The Williams College Museum of Art (WCMA) has transformed the Blashfield Gallery into the Object Lab, a space where students can have close encounters with artworks to deepen their understanding of the subjects covered in classes across the curriculum.

Ten faculty members teaching courses including Africana studies, biology, math and theater are taking part this fall in the pilot semester of Object Lab. Each selected between one and eight works from the museum’s collection that speak to the subjects they’re covering. Entire classes visit the gallery several times during the semester, and students return as often as they like. Some projects must be completed within the walls of the lab.

Biology professor Matt Carter is using the Object Lab to help his Neural Systems and Circuits students understand how the eye processes visual inputs. “We’re looking at works of art that highlight motion, some through the use of optical illusion,” he says. “I’m asking students to apply what they’re learning about visual
neural circuitry to what they see on the walls of the museum.”

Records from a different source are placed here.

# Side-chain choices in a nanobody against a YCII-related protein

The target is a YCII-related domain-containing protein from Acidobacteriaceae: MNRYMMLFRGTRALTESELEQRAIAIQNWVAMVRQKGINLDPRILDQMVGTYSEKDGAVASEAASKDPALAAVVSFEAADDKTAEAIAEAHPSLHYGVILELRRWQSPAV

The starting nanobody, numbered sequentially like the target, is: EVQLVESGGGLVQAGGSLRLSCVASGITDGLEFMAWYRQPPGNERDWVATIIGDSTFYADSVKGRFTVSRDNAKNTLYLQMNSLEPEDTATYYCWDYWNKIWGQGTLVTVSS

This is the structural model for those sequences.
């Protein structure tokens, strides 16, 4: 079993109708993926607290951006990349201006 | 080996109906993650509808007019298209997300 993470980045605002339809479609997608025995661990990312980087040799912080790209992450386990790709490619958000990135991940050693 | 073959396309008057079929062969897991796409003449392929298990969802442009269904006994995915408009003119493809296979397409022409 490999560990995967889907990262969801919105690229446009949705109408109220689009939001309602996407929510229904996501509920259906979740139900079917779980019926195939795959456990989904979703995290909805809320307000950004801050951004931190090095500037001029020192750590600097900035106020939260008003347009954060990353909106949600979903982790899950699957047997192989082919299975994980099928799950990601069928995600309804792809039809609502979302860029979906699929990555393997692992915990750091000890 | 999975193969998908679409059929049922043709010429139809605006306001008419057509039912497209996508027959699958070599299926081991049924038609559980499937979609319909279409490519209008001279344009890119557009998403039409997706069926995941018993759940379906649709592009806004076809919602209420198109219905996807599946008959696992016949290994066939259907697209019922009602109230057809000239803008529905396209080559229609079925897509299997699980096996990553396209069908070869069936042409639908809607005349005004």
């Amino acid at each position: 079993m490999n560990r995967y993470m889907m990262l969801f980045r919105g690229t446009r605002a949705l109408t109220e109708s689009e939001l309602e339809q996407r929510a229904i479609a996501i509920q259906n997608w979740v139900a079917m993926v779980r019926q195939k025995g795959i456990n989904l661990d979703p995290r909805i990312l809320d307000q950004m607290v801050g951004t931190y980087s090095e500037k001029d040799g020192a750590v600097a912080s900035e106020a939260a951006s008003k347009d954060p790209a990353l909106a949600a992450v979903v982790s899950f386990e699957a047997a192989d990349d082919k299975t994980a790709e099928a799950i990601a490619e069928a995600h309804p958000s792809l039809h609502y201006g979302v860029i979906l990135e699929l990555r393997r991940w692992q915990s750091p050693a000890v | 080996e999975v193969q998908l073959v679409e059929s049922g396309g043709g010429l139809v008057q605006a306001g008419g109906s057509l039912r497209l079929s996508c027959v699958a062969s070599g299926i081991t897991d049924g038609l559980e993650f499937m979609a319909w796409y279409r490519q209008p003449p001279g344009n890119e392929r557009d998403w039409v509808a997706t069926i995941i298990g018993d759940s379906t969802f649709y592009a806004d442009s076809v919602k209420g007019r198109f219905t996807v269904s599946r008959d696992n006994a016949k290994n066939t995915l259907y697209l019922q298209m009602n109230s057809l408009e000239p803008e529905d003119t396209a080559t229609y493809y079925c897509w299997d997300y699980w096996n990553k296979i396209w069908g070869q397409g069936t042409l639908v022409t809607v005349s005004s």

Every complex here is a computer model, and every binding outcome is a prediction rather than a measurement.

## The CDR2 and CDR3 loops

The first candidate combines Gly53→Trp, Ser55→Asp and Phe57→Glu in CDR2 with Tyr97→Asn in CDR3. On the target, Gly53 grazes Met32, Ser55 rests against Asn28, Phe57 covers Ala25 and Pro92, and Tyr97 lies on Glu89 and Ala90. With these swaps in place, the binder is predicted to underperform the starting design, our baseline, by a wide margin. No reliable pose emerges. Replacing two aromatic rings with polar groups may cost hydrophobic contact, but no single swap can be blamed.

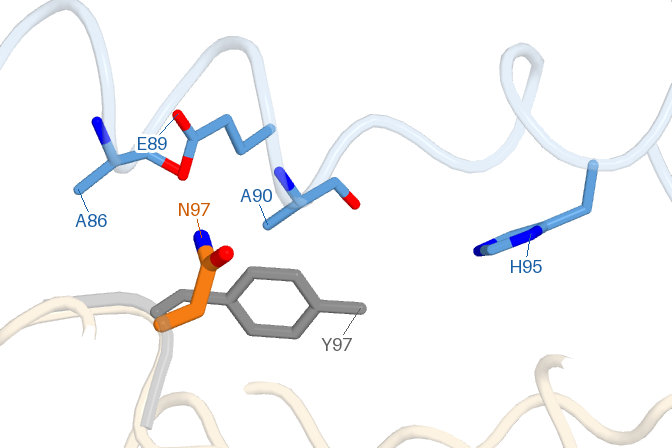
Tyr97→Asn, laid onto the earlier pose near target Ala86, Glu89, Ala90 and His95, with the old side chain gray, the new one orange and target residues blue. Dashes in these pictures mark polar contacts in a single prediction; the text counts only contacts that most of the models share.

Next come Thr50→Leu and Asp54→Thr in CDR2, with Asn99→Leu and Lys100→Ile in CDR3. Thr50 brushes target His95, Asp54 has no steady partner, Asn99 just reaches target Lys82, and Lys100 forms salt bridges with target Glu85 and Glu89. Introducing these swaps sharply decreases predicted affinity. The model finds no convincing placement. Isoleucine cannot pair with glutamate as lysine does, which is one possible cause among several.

Professors Peter Low, Elizabeth McGowan, Jason Mientkiewicz and Stefanie Solum have assigned each student in their co-taught Art History 101 class a unique work of art to study over the entire semester. “Object Lab is the ideal environment for our students’ deep engagement with works over time, from their first encounter in September to their sophisticated analysis of an object they have come to know very well by the end of the term,” Solum says.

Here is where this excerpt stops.